TASK: Line by line, return the listing exactly, without any of the images.

DATASET ENTRIES:
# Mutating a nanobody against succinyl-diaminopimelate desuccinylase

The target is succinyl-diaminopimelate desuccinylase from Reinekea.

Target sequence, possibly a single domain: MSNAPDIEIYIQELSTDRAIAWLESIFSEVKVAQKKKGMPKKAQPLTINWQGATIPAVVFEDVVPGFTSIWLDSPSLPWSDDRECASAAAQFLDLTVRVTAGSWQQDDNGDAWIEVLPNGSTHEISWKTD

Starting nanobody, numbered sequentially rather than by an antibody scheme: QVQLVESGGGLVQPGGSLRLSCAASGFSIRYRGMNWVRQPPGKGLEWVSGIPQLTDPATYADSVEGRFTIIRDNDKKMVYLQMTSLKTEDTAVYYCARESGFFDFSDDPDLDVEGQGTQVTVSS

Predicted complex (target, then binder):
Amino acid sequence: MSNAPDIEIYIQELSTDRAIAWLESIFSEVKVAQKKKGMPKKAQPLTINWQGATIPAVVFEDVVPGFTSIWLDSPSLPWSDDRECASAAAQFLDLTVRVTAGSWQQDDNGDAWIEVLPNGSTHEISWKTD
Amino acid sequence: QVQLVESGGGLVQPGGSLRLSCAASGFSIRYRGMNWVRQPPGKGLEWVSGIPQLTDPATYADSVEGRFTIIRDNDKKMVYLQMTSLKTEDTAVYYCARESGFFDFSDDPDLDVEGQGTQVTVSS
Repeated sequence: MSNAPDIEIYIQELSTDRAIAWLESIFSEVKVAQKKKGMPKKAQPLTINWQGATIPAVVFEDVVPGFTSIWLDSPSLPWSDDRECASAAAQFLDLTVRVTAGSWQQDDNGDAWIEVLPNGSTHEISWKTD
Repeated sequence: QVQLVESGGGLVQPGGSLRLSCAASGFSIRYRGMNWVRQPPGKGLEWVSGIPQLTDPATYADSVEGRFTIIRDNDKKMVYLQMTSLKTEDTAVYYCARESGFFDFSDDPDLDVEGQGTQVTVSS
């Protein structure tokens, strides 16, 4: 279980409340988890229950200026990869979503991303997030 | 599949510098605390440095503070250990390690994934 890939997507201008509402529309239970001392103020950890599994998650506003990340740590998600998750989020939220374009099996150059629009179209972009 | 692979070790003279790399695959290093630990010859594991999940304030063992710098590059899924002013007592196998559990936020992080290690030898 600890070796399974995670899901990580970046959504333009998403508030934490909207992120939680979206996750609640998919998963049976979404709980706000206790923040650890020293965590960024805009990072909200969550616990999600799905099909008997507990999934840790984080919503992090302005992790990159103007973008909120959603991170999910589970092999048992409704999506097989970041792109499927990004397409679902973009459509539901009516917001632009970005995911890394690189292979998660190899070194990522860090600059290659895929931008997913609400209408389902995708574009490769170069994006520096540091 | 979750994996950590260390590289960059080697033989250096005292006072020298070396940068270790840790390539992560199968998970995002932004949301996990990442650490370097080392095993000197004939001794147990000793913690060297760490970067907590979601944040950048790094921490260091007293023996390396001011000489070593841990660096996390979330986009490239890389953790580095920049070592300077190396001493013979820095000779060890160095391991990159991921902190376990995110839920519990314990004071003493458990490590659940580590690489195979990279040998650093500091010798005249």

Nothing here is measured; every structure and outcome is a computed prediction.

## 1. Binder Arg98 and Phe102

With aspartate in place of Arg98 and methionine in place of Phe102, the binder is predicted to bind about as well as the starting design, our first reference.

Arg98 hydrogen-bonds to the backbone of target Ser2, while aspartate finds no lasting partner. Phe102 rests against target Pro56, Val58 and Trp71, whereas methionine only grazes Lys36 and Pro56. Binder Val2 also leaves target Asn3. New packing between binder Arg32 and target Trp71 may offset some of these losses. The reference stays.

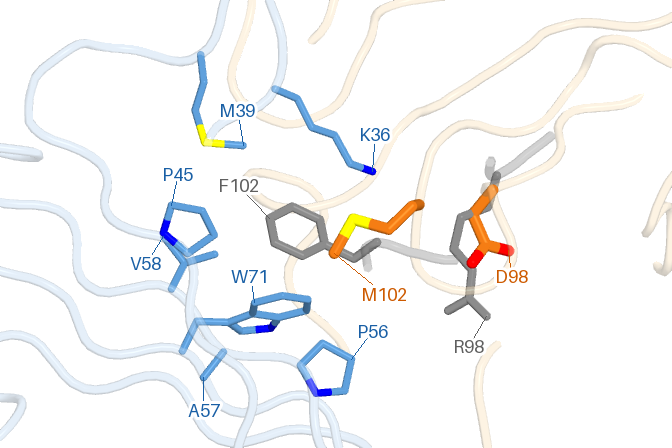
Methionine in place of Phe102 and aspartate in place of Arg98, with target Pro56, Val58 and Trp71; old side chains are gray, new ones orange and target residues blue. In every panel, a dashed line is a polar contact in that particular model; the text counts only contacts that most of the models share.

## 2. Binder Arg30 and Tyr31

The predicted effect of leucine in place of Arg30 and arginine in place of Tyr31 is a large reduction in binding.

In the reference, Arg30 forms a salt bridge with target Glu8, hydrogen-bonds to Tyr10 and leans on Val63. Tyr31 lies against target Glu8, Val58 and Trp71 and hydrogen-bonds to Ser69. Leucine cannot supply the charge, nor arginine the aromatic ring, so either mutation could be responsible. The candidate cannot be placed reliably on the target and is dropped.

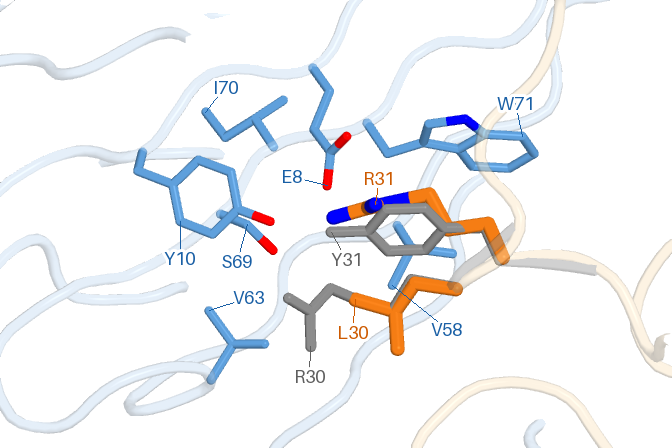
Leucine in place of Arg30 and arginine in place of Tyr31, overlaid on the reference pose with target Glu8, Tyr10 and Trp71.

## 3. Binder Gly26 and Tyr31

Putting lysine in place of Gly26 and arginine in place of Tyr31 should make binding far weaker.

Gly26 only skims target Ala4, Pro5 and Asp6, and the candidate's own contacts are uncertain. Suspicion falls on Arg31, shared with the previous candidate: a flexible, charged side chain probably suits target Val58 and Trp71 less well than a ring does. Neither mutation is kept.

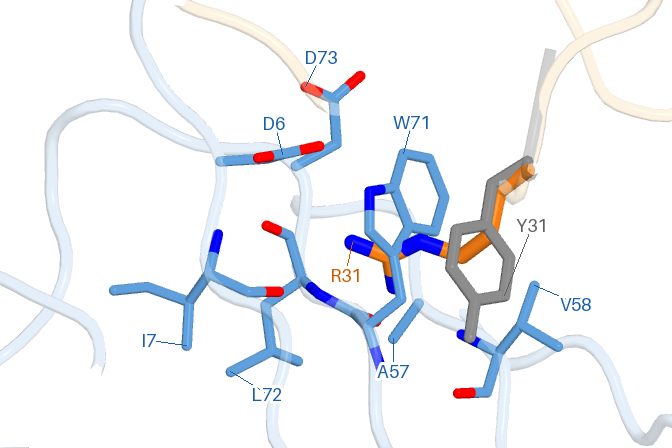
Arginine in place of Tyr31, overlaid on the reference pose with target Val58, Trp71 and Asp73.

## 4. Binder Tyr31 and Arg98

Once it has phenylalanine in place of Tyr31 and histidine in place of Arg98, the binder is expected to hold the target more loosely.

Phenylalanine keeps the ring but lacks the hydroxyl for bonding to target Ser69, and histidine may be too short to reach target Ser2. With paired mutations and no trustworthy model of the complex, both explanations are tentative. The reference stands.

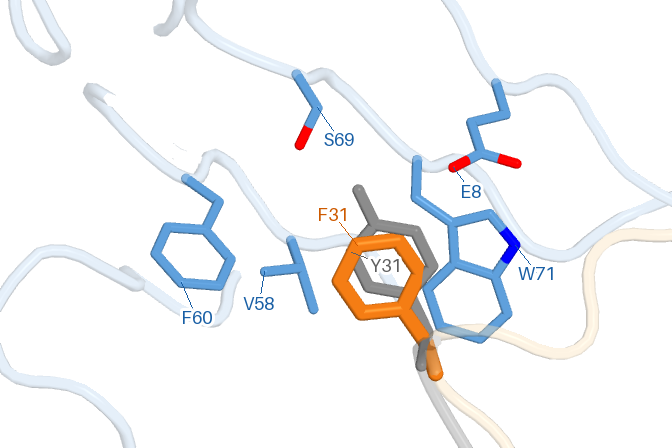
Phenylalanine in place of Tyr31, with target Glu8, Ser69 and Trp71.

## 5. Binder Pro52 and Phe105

FINISHED EXERCISE:
# Mutating a nanobody against succinyl-diaminopimelate desuccinylase

The target is succinyl-diaminopimelate desuccinylase from Reinekea.

Target sequence, possibly a single domain: MSNAPDIEIYIQELSTDRAIAWLESIFSEVKVAQKKKGMPKKAQPLTINWQGATIPAVVFEDVVPGFTSIWLDSPSLPWSDDRECASAAAQFLDLTVRVTAGSWQQDDNGDAWIEVLPNGSTHEISWKTD

Starting nanobody, numbered sequentially rather than by an antibody scheme: QVQLVESGGGLVQPGGSLRLSCAASGFSIRYRGMNWVRQPPGKGLEWVSGIPQLTDPATYADSVEGRFTIIRDNDKKMVYLQMTSLKTEDTAVYYCARESGFFDFSDDPDLDVEGQGTQVTVSS

Predicted complex (target, then binder):
Amino acid sequence: MSNAPDIEIYIQELSTDRAIAWLESIFSEVKVAQKKKGMPKKAQPLTINWQGATIPAVVFEDVVPGFTSIWLDSPSLPWSDDRECASAAAQFLDLTVRVTAGSWQQDDNGDAWIEVLPNGSTHEISWKTD
Amino acid sequence: QVQLVESGGGLVQPGGSLRLSCAASGFSIRYRGMNWVRQPPGKGLEWVSGIPQLTDPATYADSVEGRFTIIRDNDKKMVYLQMTSLKTEDTAVYYCARESGFFDFSDDPDLDVEGQGTQVTVSS
Repeated sequence: MSNAPDIEIYIQELSTDRAIAWLESIFSEVKVAQKKKGMPKKAQPLTINWQGATIPAVVFEDVVPGFTSIWLDSPSLPWSDDRECASAAAQFLDLTVRVTAGSWQQDDNGDAWIEVLPNGSTHEISWKTD
Repeated sequence: QVQLVESGGGLVQPGGSLRLSCAASGFSIRYRGMNWVRQPPGKGLEWVSGIPQLTDPATYADSVEGRFTIIRDNDKKMVYLQMTSLKTEDTAVYYCARESGFFDFSDDPDLDVEGQGTQVTVSS
């Protein structure tokens, strides 16, 4: 279980409340988890229950200026990869979503991303997030 | 599949510098605390440095503070250990390690994934 890939997507201008509402529309239970001392103020950890599994998650506003990340740590998600998750989020939220374009099996150059629009179209972009 | 692979070790003279790399695959290093630990010859594991999940304030063992710098590059899924002013007592196998559990936020992080290690030898 600890070796399974995670899901990580970046959504333009998403508030934490909207992120939680979206996750609640998919998963049976979404709980706000206790923040650890020293965590960024805009990072909200969550616990999600799905099909008997507990999934840790984080919503992090302005992790990159103007973008909120959603991170999910589970092999048992409704999506097989970041792109499927990004397409679902973009459509539901009516917001632009970005995911890394690189292979998660190899070194990522860090600059290659895929931008997913609400209408389902995708574009490769170069994006520096540091 | 979750994996950590260390590289960059080697033989250096005292006072020298070396940068270790840790390539992560199968998970995002932004949301996990990442650490370097080392095993000197004939001794147990000793913690060297760490970067907590979601944040950048790094921490260091007293023996390396001011000489070593841990660096996390979330986009490239890389953790580095920049070592300077190396001493013979820095000779060890160095391991990159991921902190376990995110839920519990314990004071003493458990490590659940580590690489195979990279040998650093500091010798005249």

Nothing here is measured; every structure and outcome is a computed prediction.

## 1. Binder Arg98 and Phe102

With aspartate in place of Arg98 and methionine in place of Phe102, the binder is predicted to bind about as well as the starting design, our first reference.

Arg98 hydrogen-bonds to the backbone of target Ser2, while aspartate finds no lasting partner. Phe102 rests against target Pro56, Val58 and Trp71, whereas methionine only grazes Lys36 and Pro56. Binder Val2 also leaves target Asn3. New packing between binder Arg32 and target Trp71 may offset some of these losses. The reference stays.

Methionine in place of Phe102 and aspartate in place of Arg98, with target Pro56, Val58 and Trp71; old side chains are gray, new ones orange and target residues blue. In every panel, a dashed line is a polar contact in that particular model; the text counts only contacts that most of the models share.

## 2. Binder Arg30 and Tyr31

The predicted effect of leucine in place of Arg30 and arginine in place of Tyr31 is a large reduction in binding.

In the reference, Arg30 forms a salt bridge with target Glu8, hydrogen-bonds to Tyr10 and leans on Val63. Tyr31 lies against target Glu8, Val58 and Trp71 and hydrogen-bonds to Ser69. Leucine cannot supply the charge, nor arginine the aromatic ring, so either mutation could be responsible. The candidate cannot be placed reliably on the target and is dropped.

Leucine in place of Arg30 and arginine in place of Tyr31, overlaid on the reference pose with target Glu8, Tyr10 and Trp71.

## 3. Binder Gly26 and Tyr31

Putting lysine in place of Gly26 and arginine in place of Tyr31 should make binding far weaker.

Gly26 only skims target Ala4, Pro5 and Asp6, and the candidate's own contacts are uncertain. Suspicion falls on Arg31, shared with the previous candidate: a flexible, charged side chain probably suits target Val58 and Trp71 less well than a ring does. Neither mutation is kept.

Arginine in place of Tyr31, overlaid on the reference pose with target Val58, Trp71 and Asp73.

## 4. Binder Tyr31 and Arg98

Once it has phenylalanine in place of Tyr31 and histidine in place of Arg98, the binder is expected to hold the target more loosely.

Phenylalanine keeps the ring but lacks the hydroxyl for bonding to target Ser69, and histidine may be too short to reach target Ser2. With paired mutations and no trustworthy model of the complex, both explanations are tentative. The reference stands.

Phenylalanine in place of Tyr31, with target Glu8, Ser69 and Trp71.

## 5. Binder Pro52 and Phe105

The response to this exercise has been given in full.